The drill, code-named Ssang Yong (“Twin Dragons”) and billed by local news media as one of the most largest-ever of amphibious landing exercises by both allies, will happen from March 27 through to April 7 at the southeast coast of South Korea.
It will involve 7,500 US Marines, 2,000 US Navy personnel, and an undisclosed variety of Australian and South Korean forces, a US military spokesman told AFP.
Yonhap news agency said 3,500 Marines and 1,000 Navy sailors would participate from South Korea.
“Ssang Yong 14 is an annual combined exercise conducted by Marine and Navy Forces with the ROK (South Korea) so as to strengthen the interoperability and dealing relationships of both militaries around the range of operations – from disaster relief, to complex expeditionary operations,” US Forces in Korea said in a press statement.
The US Marines playing the drill belong to the 3rd Marine Expeditionary Brigade, based in Okinawa, Japan, it said.
A total of 12 South Korean and US Navy amphibious ships can even take part in the drill, Yonhap said.
South Korea, which hosts 28,500 American troops, and america kicked off the yearly Key Resolve and Foal Eagle exercises on February 24. They’ll run until mid-April.
In a show of force apparently intended to specific anger on the continuing exercises, North Korea executed a chain of rocket and missile launches in recent weeks, sparking condemnation from Seoul and Washington.
The North has habitually slammed the exercises — at the side of other military drills south of the border — as rehearsals for an invasion.
Seoul and Washington say they’re purely defensive.
Last week, the North’s powerful National Defence Commission threatened to illustrate its nuclear deterrent within the face of what it called US hostility.
But Seoul’s defence ministry said there has been no sign of an imminent nuclear test by the North, which staged three atomic tests in 2006, 2009 and last year.
China’s special envoy Wu Dawei, who arrived in Pyongyang Monday, was in talks with North Koreans to talk about how you can resume six-party talks on its nuclear program.
“Special Representative Wu Dawei … held consultations with the DPRK (North Korea).

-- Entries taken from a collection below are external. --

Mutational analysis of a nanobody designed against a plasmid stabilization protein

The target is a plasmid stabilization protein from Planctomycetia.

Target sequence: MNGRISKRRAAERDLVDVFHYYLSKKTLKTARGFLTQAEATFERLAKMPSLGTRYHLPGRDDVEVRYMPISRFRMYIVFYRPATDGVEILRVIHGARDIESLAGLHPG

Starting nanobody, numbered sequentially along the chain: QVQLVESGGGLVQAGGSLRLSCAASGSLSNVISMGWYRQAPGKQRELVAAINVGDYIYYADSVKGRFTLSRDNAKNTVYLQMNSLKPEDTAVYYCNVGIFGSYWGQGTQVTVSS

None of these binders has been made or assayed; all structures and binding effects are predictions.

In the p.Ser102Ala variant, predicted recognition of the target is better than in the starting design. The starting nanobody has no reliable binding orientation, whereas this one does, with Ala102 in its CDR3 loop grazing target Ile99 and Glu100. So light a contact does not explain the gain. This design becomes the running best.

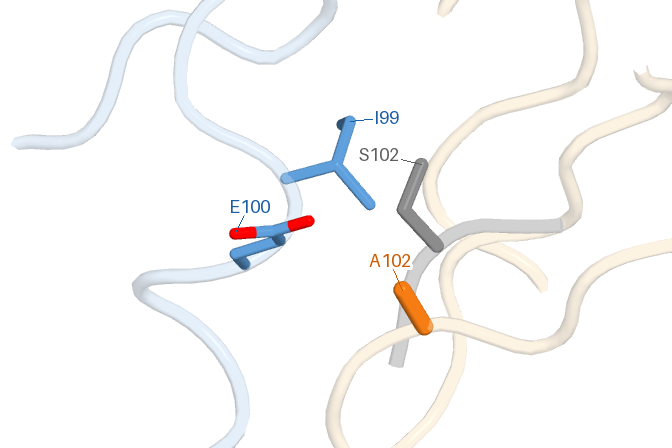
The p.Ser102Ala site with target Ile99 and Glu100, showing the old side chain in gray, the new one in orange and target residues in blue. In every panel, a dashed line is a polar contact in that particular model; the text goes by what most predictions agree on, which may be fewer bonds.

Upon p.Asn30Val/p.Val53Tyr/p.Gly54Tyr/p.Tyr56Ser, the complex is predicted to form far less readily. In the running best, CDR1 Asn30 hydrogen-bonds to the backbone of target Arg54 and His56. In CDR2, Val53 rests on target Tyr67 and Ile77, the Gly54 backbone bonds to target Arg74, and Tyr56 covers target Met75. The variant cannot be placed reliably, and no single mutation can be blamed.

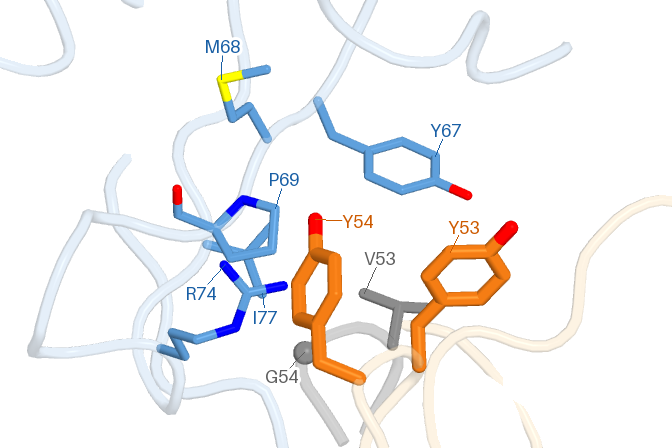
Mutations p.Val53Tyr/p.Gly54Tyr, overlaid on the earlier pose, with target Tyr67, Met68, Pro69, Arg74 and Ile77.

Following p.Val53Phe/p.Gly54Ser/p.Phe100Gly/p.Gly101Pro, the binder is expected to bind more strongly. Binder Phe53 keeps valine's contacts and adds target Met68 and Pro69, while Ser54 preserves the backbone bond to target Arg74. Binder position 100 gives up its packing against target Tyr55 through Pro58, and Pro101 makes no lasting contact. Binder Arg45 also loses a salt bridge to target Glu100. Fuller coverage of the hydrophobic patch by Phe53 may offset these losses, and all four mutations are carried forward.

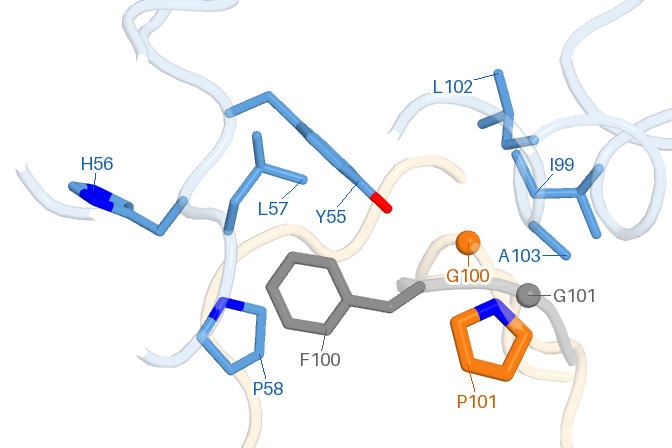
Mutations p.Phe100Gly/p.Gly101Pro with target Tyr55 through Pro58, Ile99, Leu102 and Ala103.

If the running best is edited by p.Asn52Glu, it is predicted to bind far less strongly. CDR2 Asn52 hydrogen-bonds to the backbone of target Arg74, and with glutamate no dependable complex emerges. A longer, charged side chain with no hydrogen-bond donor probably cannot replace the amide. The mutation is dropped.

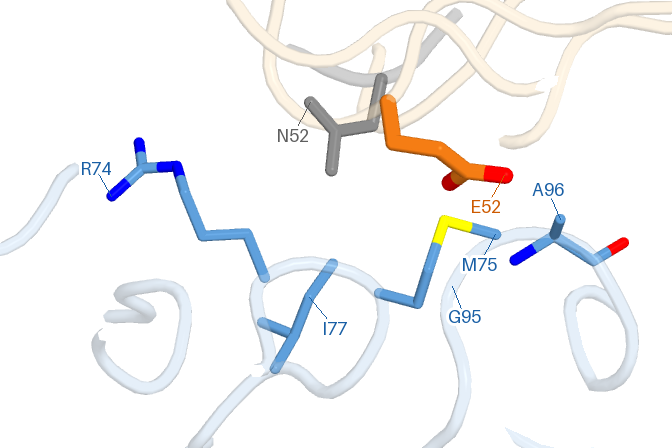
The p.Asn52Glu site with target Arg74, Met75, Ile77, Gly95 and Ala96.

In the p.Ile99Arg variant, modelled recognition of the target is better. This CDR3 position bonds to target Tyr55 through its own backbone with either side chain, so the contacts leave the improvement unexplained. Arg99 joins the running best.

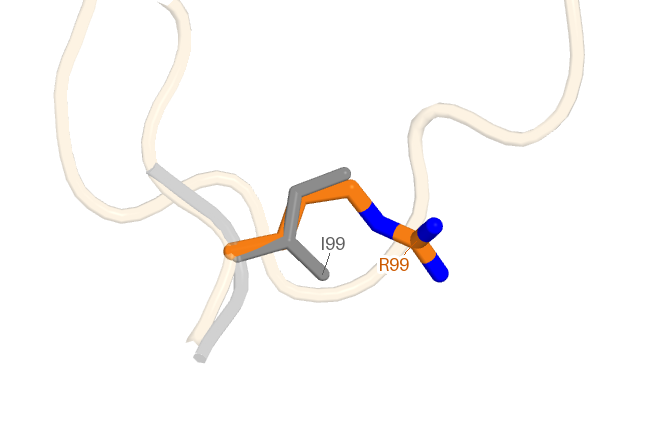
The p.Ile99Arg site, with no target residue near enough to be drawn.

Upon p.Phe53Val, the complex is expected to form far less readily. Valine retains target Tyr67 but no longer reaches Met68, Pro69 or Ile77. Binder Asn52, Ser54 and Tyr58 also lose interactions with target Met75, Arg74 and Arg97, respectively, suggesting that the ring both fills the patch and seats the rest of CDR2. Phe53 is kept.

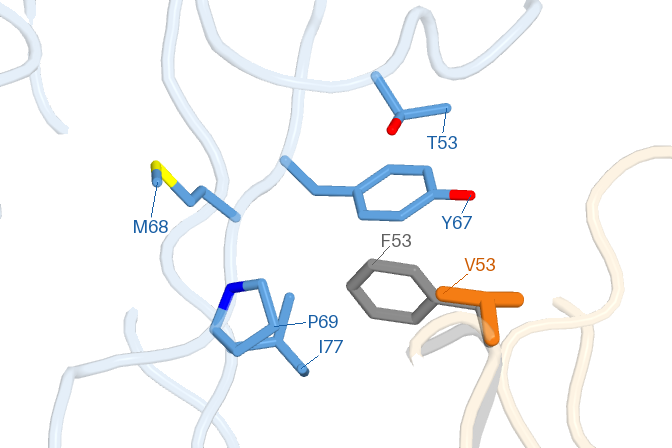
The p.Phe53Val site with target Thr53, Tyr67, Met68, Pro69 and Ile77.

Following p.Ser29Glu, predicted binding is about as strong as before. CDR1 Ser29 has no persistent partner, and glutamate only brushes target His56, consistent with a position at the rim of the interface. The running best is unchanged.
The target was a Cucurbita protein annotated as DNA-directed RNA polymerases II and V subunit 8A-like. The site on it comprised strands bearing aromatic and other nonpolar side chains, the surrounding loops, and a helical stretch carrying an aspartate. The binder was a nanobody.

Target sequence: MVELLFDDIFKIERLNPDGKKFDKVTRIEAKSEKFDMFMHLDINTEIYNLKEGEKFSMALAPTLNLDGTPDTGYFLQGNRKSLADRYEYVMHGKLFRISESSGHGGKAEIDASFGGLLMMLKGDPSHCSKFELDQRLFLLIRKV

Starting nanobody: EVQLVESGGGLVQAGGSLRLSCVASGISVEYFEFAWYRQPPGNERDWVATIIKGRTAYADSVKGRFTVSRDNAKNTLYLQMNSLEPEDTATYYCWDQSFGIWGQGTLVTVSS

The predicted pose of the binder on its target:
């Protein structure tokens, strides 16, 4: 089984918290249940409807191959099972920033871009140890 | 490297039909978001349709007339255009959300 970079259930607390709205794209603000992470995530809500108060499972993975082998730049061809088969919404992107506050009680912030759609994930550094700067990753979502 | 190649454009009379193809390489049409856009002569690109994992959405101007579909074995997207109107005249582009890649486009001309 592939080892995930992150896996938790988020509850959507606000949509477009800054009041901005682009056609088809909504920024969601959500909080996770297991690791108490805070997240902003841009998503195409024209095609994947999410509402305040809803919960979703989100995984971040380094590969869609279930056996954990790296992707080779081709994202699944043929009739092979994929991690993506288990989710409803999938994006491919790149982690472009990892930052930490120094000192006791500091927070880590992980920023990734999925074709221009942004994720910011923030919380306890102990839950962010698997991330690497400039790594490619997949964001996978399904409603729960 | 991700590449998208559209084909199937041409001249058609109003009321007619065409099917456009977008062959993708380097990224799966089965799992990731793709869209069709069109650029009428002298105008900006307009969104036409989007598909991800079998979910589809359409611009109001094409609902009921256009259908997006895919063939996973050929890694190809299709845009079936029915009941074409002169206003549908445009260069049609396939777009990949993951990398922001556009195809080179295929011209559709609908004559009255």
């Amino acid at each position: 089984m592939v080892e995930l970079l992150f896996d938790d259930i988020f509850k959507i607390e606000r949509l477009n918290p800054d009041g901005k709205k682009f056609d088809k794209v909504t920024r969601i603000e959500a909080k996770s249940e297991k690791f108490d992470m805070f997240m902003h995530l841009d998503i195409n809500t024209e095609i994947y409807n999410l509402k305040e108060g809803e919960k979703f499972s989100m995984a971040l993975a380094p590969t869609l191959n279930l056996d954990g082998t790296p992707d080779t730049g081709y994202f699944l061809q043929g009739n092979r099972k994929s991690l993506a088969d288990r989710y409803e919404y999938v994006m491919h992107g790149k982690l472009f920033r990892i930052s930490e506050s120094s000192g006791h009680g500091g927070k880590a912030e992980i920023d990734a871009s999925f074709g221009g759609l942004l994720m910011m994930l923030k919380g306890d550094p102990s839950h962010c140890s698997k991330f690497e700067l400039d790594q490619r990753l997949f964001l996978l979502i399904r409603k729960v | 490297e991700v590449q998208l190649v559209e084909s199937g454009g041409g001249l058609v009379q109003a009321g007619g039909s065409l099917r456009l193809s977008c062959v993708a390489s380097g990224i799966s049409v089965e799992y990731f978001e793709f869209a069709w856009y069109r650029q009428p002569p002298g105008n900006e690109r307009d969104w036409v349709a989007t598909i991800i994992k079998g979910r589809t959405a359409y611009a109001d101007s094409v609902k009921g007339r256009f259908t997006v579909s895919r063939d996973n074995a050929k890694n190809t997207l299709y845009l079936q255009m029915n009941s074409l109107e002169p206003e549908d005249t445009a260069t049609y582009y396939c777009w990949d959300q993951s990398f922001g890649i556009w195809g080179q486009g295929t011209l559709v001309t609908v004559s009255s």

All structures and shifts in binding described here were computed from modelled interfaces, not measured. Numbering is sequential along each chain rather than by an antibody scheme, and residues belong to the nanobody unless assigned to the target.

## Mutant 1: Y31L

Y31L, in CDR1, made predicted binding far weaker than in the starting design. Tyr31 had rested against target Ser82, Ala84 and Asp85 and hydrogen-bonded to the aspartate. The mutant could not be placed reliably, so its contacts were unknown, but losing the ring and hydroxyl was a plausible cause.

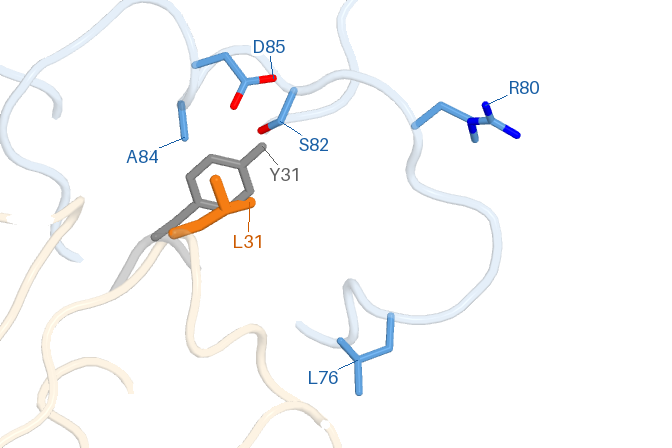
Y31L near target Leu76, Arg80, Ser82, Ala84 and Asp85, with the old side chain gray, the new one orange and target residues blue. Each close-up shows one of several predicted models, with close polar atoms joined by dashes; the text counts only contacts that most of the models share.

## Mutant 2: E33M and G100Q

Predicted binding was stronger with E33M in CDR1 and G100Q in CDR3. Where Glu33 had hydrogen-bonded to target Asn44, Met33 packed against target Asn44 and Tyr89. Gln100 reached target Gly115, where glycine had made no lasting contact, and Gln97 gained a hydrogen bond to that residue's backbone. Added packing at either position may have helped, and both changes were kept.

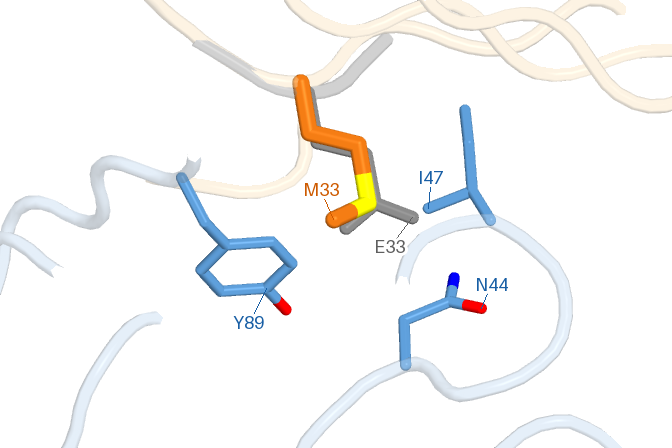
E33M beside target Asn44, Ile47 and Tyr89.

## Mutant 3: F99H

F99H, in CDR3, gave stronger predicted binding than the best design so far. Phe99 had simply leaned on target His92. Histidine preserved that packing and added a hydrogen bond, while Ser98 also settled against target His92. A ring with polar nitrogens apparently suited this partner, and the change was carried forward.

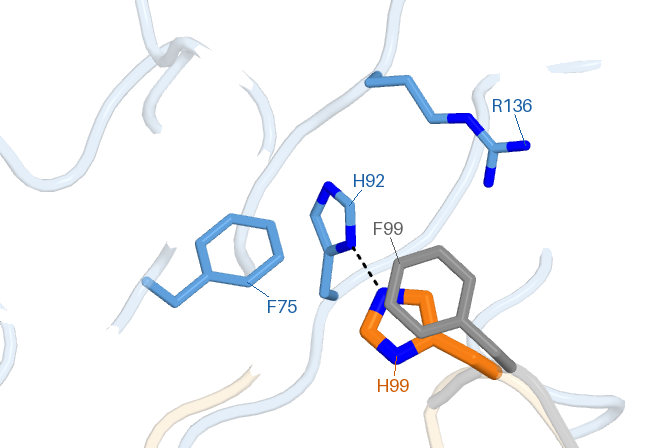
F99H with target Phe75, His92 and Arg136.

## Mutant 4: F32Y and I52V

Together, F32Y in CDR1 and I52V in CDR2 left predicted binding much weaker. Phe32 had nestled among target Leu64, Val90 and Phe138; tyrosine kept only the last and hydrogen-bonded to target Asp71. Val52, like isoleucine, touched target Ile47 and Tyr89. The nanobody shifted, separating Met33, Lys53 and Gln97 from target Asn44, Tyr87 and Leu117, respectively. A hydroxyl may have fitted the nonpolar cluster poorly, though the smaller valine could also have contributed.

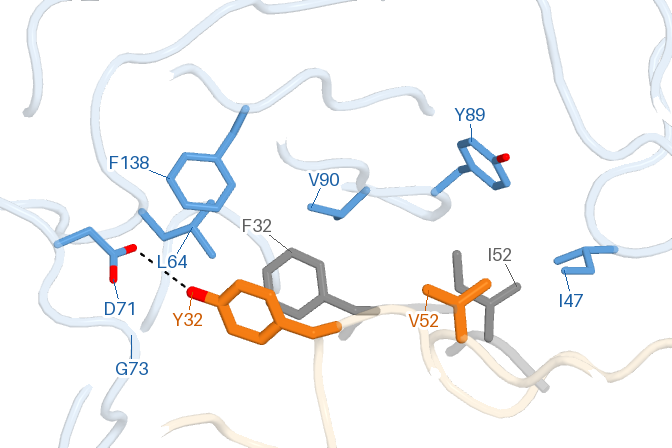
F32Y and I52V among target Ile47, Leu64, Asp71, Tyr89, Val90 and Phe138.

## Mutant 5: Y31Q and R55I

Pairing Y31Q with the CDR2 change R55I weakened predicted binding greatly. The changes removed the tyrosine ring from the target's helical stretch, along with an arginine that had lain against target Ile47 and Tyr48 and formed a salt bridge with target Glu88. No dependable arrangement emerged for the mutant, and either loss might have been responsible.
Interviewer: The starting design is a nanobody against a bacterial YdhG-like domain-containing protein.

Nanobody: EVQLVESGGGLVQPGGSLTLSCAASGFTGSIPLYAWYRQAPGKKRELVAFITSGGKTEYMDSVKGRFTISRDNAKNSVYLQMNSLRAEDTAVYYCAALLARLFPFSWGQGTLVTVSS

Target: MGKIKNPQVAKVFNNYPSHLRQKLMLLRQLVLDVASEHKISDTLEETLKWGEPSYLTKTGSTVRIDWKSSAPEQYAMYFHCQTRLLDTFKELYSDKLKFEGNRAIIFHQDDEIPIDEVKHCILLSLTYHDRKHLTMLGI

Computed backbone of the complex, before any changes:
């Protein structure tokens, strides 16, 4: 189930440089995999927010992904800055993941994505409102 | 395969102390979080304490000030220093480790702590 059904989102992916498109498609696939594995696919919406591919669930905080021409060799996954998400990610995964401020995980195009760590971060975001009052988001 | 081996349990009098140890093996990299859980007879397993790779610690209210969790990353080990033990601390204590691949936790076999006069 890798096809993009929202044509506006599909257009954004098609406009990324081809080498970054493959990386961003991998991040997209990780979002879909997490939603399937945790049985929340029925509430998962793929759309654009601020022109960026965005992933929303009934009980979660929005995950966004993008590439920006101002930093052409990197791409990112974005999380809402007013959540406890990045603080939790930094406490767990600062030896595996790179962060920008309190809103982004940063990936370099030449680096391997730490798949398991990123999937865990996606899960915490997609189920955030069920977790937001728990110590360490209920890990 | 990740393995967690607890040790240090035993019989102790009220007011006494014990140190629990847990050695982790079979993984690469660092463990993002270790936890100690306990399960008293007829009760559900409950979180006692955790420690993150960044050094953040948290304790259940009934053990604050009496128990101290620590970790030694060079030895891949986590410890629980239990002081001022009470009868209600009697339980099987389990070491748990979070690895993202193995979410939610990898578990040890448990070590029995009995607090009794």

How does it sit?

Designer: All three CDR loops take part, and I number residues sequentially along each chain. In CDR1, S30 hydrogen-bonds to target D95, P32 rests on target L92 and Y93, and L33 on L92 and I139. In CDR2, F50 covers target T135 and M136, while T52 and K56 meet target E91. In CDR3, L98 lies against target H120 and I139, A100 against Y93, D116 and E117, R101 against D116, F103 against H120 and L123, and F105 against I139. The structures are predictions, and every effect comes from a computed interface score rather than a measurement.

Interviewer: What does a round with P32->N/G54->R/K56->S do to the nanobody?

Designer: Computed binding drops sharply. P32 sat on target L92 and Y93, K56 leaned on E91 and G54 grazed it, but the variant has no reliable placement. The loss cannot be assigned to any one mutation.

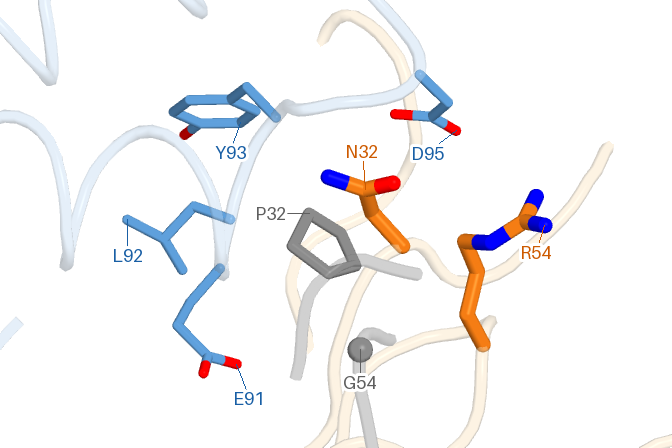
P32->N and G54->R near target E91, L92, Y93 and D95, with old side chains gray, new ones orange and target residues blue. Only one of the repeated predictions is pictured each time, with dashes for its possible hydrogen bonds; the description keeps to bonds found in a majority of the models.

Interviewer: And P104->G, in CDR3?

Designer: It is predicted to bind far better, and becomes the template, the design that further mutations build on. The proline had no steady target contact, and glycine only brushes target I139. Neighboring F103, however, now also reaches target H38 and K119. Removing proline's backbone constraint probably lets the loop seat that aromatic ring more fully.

Major topics include the location of the Korean Peninsula and the way to renew the Six-Party Talks,” Chinese Foreign Ministry Spokesman Hong Lei told journalists on Wednesday.
Six-party talks involving both Koreas, China, the united states, Russia and Japan was stalled since December 2008.
The North and China like to resume the negotiations, but Washington and South Korea say before a resumption of discussions, the North must first show that is focused on the method, notably by shutting down a uranium enrichment program which the West believes may well be geared toward building a nuclear bomb.